Desse modo, o mérito e a extensão da derrocada mexicana atestam não só que as razões dos projetos em aplicação na América Latina são as mesmas, produtos da onda neoliberal, como também – e o que é mais importante – que a interligação entre tais projetos e a sua sujeição ao centro de poder globalizante vêm sendo cada mais velozes e avassaladoras do que é previsível.

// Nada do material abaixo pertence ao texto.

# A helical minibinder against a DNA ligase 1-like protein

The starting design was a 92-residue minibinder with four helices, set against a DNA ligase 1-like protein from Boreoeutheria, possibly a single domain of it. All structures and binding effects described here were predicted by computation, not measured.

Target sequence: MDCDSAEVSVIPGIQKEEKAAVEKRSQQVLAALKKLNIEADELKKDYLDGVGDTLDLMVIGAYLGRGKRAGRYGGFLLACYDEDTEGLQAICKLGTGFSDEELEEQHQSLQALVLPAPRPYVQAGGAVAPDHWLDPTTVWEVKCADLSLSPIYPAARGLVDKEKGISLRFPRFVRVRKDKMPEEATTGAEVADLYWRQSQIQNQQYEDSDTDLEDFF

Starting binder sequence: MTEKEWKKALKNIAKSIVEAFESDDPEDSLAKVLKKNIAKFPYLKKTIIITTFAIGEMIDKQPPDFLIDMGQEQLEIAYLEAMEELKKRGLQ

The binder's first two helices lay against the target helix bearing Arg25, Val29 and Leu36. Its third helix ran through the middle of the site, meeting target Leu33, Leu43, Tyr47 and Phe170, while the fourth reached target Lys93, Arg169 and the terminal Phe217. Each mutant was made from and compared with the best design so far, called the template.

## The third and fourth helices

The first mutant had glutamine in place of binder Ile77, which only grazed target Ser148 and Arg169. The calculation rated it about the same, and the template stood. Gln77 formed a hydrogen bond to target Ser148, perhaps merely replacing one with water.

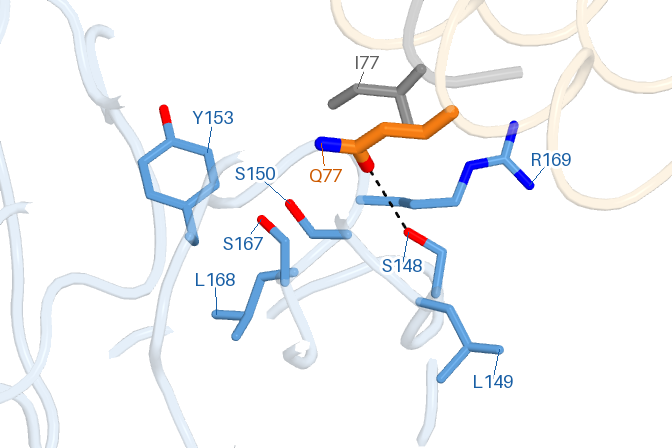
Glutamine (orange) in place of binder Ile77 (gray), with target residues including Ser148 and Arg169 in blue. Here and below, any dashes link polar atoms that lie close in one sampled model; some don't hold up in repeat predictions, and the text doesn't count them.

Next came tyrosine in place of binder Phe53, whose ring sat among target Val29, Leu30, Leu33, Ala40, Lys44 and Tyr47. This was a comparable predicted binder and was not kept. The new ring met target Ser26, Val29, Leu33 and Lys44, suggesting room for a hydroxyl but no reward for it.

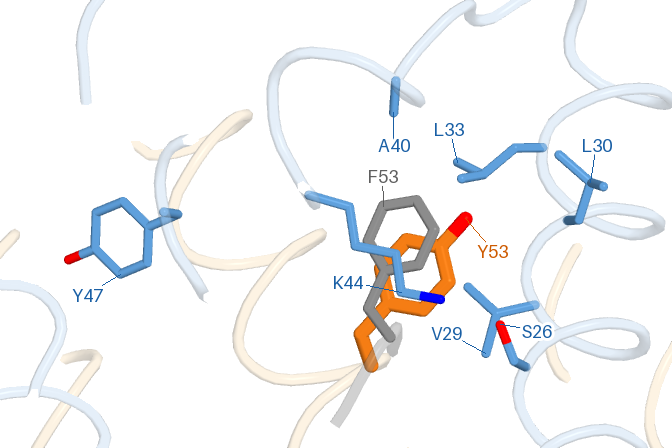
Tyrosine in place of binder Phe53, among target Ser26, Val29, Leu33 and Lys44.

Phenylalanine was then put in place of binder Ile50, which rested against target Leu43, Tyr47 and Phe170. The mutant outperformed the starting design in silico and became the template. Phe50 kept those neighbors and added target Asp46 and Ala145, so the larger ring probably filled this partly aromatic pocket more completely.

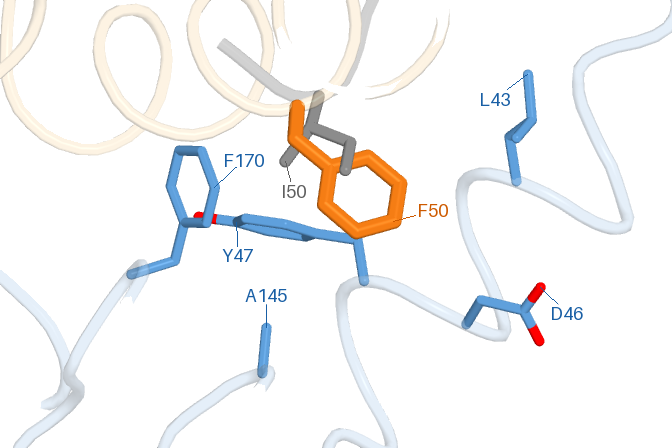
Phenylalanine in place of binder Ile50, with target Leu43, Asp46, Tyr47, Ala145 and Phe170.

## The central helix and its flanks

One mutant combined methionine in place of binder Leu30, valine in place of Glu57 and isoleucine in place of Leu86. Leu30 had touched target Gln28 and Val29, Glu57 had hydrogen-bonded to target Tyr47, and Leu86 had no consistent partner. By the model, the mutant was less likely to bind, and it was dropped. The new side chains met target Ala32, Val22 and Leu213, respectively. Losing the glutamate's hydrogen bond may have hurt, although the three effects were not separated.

Em recente entrevista a Les Échos, Michel Camdessus, diretor-gerente do FMI, afirma: “a crise mexicana é mundial e prenuncia outras que poderão acontecer em todos os continentes”.

A mudança almejada pelas verdadeiras forças do progresso não se confunde com a pretendida “modernização” que, na verdade, representa: a submissão às intenções globalizantes da nova ordem dos países centrais imperialistas, que impõem sua divisão internacional do trabalho ao conjunto do mundo; a “integração” desigual e subordinada, mediante a liberação de uma economia que permite o livre acesso do capital financeiro e destrói os instrumentos de soberania nacional; a dependência do capital “volátil” e a estabilidade monetária ancorada ao dólar, à custa de enormes e onerosas reservas, concentração de renda, exclusão social e desigualdade regional; a regulamentação do Estado e da sociedade pelo mercado. O caminho da mudança tem outro sentido. A vida vai comprovando que o charco neoliberal afundou a economia mexicana, tornando-a subalterna ao império do norte e agravando dramaticamente a realidade política dessa nação. As reformas de cunho liberalizante no Leste europeu liquidaram as conquistas sociais, pioraram a realidade econômica, levando à derrota as forças capitalistas-modernistas nas recentes eleições. A previsão para a Rússia e países da ex-União Soviética não é diferente. Nada melhor para a definição de novos rumos do que a própria experiência percorrida pelos povos.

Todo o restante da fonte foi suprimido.